Exercise goal –
Retype the entries below word for word, leaving out every picture.

Records excerpted from a collection:
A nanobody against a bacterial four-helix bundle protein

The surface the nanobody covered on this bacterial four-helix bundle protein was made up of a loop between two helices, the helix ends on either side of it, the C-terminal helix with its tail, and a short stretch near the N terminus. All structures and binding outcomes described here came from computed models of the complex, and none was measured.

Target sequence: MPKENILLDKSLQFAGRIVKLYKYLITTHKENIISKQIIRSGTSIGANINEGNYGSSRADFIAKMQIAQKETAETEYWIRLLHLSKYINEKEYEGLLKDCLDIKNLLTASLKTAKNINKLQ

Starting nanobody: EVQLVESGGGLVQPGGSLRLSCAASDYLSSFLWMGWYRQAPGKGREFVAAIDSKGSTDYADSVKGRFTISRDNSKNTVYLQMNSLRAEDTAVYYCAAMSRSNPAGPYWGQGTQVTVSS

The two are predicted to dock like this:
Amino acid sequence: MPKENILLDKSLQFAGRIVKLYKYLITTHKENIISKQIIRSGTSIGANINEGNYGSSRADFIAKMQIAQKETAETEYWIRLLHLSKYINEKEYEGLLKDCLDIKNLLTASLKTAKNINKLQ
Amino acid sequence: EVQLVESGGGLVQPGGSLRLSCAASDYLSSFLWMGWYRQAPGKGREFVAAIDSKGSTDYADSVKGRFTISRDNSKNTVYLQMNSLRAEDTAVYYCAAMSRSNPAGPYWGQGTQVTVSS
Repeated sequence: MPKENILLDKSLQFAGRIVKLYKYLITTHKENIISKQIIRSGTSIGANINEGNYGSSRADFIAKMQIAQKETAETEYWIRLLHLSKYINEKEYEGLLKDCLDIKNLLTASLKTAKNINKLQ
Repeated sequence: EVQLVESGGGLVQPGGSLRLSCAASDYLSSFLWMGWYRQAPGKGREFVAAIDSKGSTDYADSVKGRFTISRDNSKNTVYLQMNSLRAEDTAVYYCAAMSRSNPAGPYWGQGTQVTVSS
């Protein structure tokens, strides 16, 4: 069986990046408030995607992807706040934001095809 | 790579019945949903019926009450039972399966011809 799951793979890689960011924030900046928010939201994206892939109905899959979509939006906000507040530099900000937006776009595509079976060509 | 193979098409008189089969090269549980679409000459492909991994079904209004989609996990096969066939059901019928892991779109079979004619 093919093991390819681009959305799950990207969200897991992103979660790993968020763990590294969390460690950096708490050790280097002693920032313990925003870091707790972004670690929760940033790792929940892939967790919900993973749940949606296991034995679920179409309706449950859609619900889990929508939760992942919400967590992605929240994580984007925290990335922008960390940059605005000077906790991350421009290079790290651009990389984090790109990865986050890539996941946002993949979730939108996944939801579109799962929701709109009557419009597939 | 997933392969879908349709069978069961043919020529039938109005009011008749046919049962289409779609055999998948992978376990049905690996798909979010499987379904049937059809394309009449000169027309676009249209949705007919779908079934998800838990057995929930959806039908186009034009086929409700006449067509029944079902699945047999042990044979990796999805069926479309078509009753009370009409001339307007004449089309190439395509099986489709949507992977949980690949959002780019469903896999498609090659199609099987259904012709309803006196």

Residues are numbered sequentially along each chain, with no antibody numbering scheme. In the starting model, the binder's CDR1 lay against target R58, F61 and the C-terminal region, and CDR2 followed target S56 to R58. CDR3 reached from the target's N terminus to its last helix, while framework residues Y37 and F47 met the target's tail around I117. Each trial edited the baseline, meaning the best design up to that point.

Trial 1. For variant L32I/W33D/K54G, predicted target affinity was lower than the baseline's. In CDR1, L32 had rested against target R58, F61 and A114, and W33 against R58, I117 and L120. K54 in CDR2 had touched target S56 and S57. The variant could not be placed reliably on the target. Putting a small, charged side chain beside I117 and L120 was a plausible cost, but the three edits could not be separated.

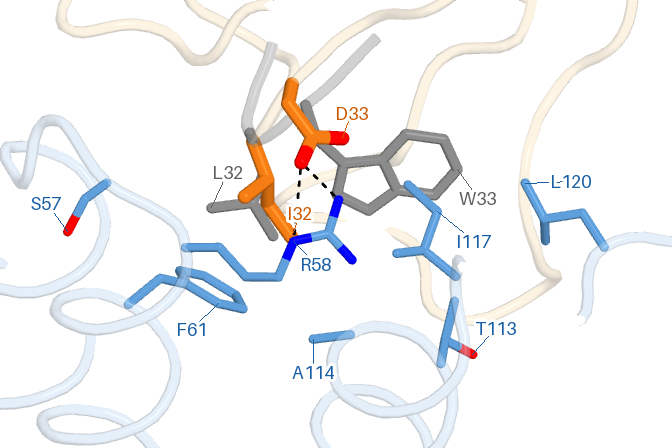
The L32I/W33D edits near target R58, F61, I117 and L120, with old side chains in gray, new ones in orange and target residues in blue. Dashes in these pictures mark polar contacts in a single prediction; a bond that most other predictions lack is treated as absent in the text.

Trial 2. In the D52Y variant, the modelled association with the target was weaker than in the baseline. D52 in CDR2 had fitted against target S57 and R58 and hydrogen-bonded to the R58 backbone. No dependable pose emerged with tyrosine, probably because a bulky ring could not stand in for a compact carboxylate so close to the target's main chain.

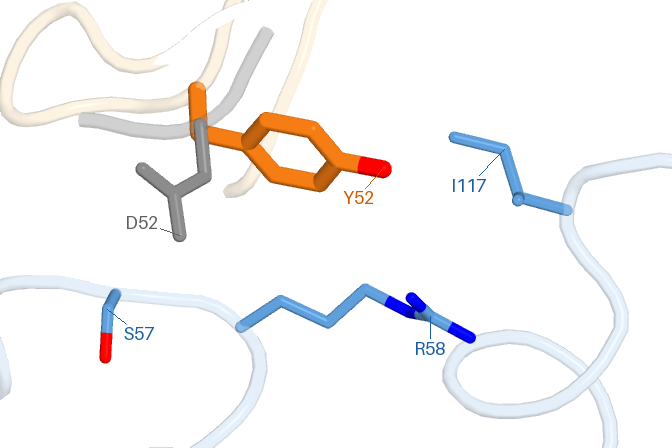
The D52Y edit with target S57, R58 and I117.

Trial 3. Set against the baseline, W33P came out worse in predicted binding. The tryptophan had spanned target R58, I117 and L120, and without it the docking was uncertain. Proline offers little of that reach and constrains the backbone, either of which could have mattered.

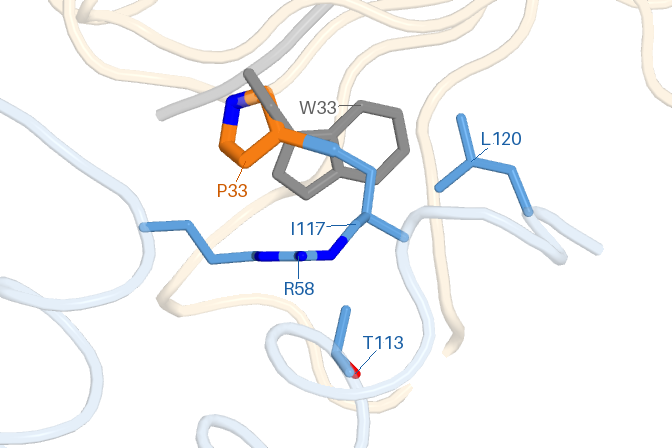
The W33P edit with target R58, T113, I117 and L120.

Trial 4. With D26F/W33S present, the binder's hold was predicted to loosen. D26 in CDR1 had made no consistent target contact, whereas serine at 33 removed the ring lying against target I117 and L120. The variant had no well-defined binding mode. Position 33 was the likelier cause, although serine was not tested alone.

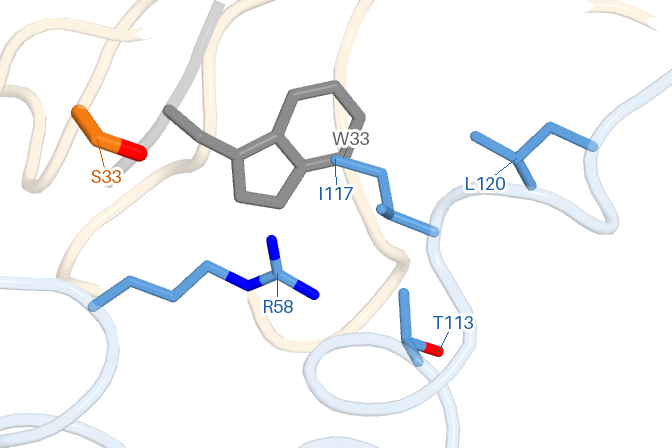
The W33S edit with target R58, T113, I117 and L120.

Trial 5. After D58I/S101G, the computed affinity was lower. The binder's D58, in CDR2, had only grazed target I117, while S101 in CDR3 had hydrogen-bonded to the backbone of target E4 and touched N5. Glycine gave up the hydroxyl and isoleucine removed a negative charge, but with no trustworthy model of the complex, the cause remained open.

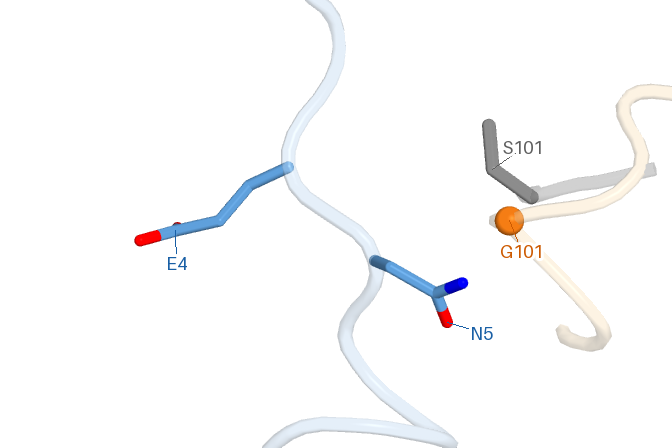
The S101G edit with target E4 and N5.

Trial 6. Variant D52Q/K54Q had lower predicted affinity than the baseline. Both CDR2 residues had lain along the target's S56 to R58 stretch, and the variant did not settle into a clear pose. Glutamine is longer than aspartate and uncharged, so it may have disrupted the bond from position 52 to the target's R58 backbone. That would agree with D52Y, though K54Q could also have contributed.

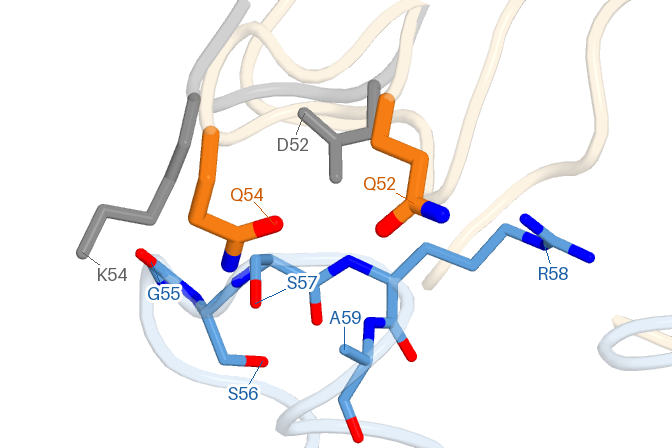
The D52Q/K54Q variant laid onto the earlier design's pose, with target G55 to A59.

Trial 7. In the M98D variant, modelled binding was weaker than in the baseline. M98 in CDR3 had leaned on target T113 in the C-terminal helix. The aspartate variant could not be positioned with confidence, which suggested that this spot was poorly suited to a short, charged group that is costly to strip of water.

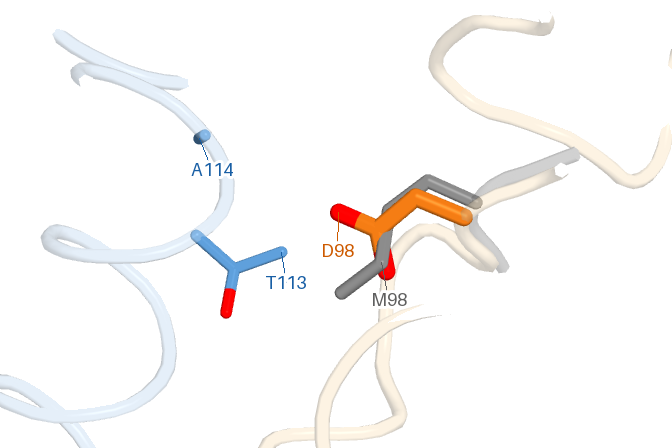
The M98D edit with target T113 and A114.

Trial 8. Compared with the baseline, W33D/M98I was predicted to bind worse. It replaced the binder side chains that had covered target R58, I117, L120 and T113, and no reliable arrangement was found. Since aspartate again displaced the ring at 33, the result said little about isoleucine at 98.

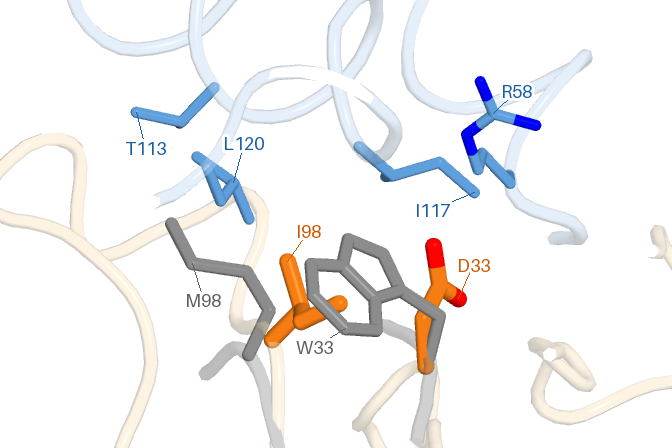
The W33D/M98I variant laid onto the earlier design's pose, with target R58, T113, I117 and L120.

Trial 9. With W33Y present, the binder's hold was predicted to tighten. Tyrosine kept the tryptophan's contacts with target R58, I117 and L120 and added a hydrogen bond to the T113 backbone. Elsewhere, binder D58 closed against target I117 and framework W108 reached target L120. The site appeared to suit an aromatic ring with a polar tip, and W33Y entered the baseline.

Answer –
A nanobody against a bacterial four-helix bundle protein

The surface the nanobody covered on this bacterial four-helix bundle protein was made up of a loop between two helices, the helix ends on either side of it, the C-terminal helix with its tail, and a short stretch near the N terminus. All structures and binding outcomes described here came from computed models of the complex, and none was measured.

Target sequence: MPKENILLDKSLQFAGRIVKLYKYLITTHKENIISKQIIRSGTSIGANINEGNYGSSRADFIAKMQIAQKETAETEYWIRLLHLSKYINEKEYEGLLKDCLDIKNLLTASLKTAKNINKLQ

Starting nanobody: EVQLVESGGGLVQPGGSLRLSCAASDYLSSFLWMGWYRQAPGKGREFVAAIDSKGSTDYADSVKGRFTISRDNSKNTVYLQMNSLRAEDTAVYYCAAMSRSNPAGPYWGQGTQVTVSS

The two are predicted to dock like this:
Amino acid sequence: MPKENILLDKSLQFAGRIVKLYKYLITTHKENIISKQIIRSGTSIGANINEGNYGSSRADFIAKMQIAQKETAETEYWIRLLHLSKYINEKEYEGLLKDCLDIKNLLTASLKTAKNINKLQ
Amino acid sequence: EVQLVESGGGLVQPGGSLRLSCAASDYLSSFLWMGWYRQAPGKGREFVAAIDSKGSTDYADSVKGRFTISRDNSKNTVYLQMNSLRAEDTAVYYCAAMSRSNPAGPYWGQGTQVTVSS
Repeated sequence: MPKENILLDKSLQFAGRIVKLYKYLITTHKENIISKQIIRSGTSIGANINEGNYGSSRADFIAKMQIAQKETAETEYWIRLLHLSKYINEKEYEGLLKDCLDIKNLLTASLKTAKNINKLQ
Repeated sequence: EVQLVESGGGLVQPGGSLRLSCAASDYLSSFLWMGWYRQAPGKGREFVAAIDSKGSTDYADSVKGRFTISRDNSKNTVYLQMNSLRAEDTAVYYCAAMSRSNPAGPYWGQGTQVTVSS
């Protein structure tokens, strides 16, 4: 069986990046408030995607992807706040934001095809 | 790579019945949903019926009450039972399966011809 799951793979890689960011924030900046928010939201994206892939109905899959979509939006906000507040530099900000937006776009595509079976060509 | 193979098409008189089969090269549980679409000459492909991994079904209004989609996990096969066939059901019928892991779109079979004619 093919093991390819681009959305799950990207969200897991992103979660790993968020763990590294969390460690950096708490050790280097002693920032313990925003870091707790972004670690929760940033790792929940892939967790919900993973749940949606296991034995679920179409309706449950859609619900889990929508939760992942919400967590992605929240994580984007925290990335922008960390940059605005000077906790991350421009290079790290651009990389984090790109990865986050890539996941946002993949979730939108996944939801579109799962929701709109009557419009597939 | 997933392969879908349709069978069961043919020529039938109005009011008749046919049962289409779609055999998948992978376990049905690996798909979010499987379904049937059809394309009449000169027309676009249209949705007919779908079934998800838990057995929930959806039908186009034009086929409700006449067509029944079902699945047999042990044979990796999805069926479309078509009753009370009409001339307007004449089309190439395509099986489709949507992977949980690949959002780019469903896999498609090659199609099987259904012709309803006196």

Residues are numbered sequentially along each chain, with no antibody numbering scheme. In the starting model, the binder's CDR1 lay against target R58, F61 and the C-terminal region, and CDR2 followed target S56 to R58. CDR3 reached from the target's N terminus to its last helix, while framework residues Y37 and F47 met the target's tail around I117. Each trial edited the baseline, meaning the best design up to that point.

Trial 1. For variant L32I/W33D/K54G, predicted target affinity was lower than the baseline's. In CDR1, L32 had rested against target R58, F61 and A114, and W33 against R58, I117 and L120. K54 in CDR2 had touched target S56 and S57. The variant could not be placed reliably on the target. Putting a small, charged side chain beside I117 and L120 was a plausible cost, but the three edits could not be separated.

The L32I/W33D edits near target R58, F61, I117 and L120, with old side chains in gray, new ones in orange and target residues in blue. Dashes in these pictures mark polar contacts in a single prediction; a bond that most other predictions lack is treated as absent in the text.

Trial 2. In the D52Y variant, the modelled association with the target was weaker than in the baseline. D52 in CDR2 had fitted against target S57 and R58 and hydrogen-bonded to the R58 backbone. No dependable pose emerged with tyrosine, probably because a bulky ring could not stand in for a compact carboxylate so close to the target's main chain.

The D52Y edit with target S57, R58 and I117.

Trial 3. Set against the baseline, W33P came out worse in predicted binding. The tryptophan had spanned target R58, I117 and L120, and without it the docking was uncertain. Proline offers little of that reach and constrains the backbone, either of which could have mattered.

The W33P edit with target R58, T113, I117 and L120.

Trial 4. With D26F/W33S present, the binder's hold was predicted to loosen. D26 in CDR1 had made no consistent target contact, whereas serine at 33 removed the ring lying against target I117 and L120. The variant had no well-defined binding mode. Position 33 was the likelier cause, although serine was not tested alone.

The W33S edit with target R58, T113, I117 and L120.

Trial 5. After D58I/S101G, the computed affinity was lower. The binder's D58, in CDR2, had only grazed target I117, while S101 in CDR3 had hydrogen-bonded to the backbone of target E4 and touched N5. Glycine gave up the hydroxyl and isoleucine removed a negative charge, but with no trustworthy model of the complex, the cause remained open.

The S101G edit with target E4 and N5.

Trial 6. Variant D52Q/K54Q had lower predicted affinity than the baseline. Both CDR2 residues had lain along the target's S56 to R58 stretch, and the variant did not settle into a clear pose. Glutamine is longer than aspartate and uncharged, so it may have disrupted the bond from position 52 to the target's R58 backbone. That would agree with D52Y, though K54Q could also have contributed.

The D52Q/K54Q variant laid onto the earlier design's pose, with target G55 to A59.

Trial 7. In the M98D variant, modelled binding was weaker than in the baseline. M98 in CDR3 had leaned on target T113 in the C-terminal helix. The aspartate variant could not be positioned with confidence, which suggested that this spot was poorly suited to a short, charged group that is costly to strip of water.

The M98D edit with target T113 and A114.

Trial 8. Compared with the baseline, W33D/M98I was predicted to bind worse. It replaced the binder side chains that had covered target R58, I117, L120 and T113, and no reliable arrangement was found. Since aspartate again displaced the ring at 33, the result said little about isoleucine at 98.

The W33D/M98I variant laid onto the earlier design's pose, with target R58, T113, I117 and L120.

Trial 9. With W33Y present, the binder's hold was predicted to tighten. Tyrosine kept the tryptophan's contacts with target R58, I117 and L120 and added a hydrogen bond to the T113 backbone. Elsewhere, binder D58 closed against target I117 and framework W108 reached target L120. The site appeared to suit an aromatic ring with a polar tip, and W33Y entered the baseline.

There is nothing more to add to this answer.